ASSIGNED TASK ▸ All lines before the one containing "The target is", plus that line itself, are to be printed exactly as they appear below.

Recorded data
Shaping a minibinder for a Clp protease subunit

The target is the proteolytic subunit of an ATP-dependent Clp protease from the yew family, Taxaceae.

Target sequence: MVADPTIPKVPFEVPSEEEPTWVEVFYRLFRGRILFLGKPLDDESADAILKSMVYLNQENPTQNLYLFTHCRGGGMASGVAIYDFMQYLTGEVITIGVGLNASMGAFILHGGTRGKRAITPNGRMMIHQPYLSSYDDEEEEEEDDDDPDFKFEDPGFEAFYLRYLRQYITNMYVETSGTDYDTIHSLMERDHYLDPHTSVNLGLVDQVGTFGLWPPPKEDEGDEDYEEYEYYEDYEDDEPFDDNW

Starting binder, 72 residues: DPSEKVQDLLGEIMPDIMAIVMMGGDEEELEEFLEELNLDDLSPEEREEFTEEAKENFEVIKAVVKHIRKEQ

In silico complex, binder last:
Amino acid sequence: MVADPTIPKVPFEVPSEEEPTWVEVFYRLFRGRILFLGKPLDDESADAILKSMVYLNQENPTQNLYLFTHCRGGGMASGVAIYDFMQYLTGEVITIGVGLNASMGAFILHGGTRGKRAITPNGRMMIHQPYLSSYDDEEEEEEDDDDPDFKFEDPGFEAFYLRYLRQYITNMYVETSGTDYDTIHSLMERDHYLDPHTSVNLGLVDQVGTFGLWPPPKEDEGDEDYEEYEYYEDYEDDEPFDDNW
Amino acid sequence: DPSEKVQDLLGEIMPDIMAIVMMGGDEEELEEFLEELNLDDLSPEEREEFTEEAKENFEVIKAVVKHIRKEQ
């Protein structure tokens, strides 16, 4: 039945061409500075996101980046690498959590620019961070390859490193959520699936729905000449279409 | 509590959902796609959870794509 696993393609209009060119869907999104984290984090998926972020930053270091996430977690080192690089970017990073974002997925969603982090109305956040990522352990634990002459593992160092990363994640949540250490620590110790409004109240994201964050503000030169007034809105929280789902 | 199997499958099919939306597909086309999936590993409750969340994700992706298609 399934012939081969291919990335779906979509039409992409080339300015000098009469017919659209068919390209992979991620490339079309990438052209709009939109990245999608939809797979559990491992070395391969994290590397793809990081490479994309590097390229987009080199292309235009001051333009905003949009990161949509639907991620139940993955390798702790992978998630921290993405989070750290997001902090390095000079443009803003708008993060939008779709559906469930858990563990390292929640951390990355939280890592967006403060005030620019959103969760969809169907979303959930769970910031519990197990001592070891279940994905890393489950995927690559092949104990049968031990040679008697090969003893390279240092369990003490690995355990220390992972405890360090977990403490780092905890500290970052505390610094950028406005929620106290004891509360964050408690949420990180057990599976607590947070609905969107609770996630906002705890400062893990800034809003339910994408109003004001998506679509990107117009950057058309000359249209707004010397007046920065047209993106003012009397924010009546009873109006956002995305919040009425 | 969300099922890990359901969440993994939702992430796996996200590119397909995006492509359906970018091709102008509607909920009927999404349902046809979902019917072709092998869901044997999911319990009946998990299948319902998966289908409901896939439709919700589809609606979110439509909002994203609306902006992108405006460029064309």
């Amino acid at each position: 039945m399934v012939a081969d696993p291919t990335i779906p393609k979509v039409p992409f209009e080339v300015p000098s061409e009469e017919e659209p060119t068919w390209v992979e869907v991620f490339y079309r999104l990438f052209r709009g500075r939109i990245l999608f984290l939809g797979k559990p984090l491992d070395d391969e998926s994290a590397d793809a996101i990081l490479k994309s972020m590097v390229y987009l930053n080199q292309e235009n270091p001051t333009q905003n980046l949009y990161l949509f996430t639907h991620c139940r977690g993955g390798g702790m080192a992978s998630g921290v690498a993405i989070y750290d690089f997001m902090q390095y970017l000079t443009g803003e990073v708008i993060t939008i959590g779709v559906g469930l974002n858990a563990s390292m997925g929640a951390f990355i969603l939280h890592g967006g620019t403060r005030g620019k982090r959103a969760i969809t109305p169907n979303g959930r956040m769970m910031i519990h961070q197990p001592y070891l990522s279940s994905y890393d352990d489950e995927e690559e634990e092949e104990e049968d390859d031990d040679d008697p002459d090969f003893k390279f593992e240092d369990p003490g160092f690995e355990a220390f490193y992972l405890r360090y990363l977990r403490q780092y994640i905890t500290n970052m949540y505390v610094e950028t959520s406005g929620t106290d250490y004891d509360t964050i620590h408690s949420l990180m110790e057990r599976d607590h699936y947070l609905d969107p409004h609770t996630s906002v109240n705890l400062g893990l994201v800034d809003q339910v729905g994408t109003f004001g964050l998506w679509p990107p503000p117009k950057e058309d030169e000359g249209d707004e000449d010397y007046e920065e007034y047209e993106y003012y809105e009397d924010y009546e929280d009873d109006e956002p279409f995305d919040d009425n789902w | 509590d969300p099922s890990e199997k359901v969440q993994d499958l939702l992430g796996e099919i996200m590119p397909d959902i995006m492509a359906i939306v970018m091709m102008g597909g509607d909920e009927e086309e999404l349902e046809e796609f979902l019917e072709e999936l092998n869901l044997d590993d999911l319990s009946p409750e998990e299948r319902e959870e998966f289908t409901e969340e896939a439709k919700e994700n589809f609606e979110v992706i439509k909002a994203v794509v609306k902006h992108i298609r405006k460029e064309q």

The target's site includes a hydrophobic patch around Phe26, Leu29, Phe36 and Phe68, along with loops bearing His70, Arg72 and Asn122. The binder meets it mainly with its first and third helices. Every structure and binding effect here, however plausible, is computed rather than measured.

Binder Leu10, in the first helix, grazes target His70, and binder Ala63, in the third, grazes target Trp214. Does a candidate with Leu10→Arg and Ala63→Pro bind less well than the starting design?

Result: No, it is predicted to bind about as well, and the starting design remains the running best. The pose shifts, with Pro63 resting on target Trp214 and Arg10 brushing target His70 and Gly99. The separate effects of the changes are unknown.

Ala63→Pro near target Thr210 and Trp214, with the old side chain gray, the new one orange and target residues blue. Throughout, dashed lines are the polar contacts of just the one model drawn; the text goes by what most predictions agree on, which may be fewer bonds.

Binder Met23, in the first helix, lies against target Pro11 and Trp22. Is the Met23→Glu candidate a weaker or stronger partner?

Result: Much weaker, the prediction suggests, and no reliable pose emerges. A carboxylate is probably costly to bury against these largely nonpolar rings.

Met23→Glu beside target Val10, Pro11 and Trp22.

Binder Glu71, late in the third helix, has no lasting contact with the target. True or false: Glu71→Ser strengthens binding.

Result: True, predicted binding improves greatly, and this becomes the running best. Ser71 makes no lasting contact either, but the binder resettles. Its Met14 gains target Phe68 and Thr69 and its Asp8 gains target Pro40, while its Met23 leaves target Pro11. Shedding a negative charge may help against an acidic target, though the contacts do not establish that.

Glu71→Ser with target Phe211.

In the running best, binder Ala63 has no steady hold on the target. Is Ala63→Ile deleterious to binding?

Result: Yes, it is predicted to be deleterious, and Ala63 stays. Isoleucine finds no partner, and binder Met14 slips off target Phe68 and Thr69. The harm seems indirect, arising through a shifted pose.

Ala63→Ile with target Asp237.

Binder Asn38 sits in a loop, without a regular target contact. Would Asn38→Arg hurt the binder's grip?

OUTPUT FOR THIS EXERCISE ▸
Shaping a minibinder for a Clp protease subunit

The target is the proteolytic subunit of an ATP-dependent Clp protease from the yew family, Taxaceae.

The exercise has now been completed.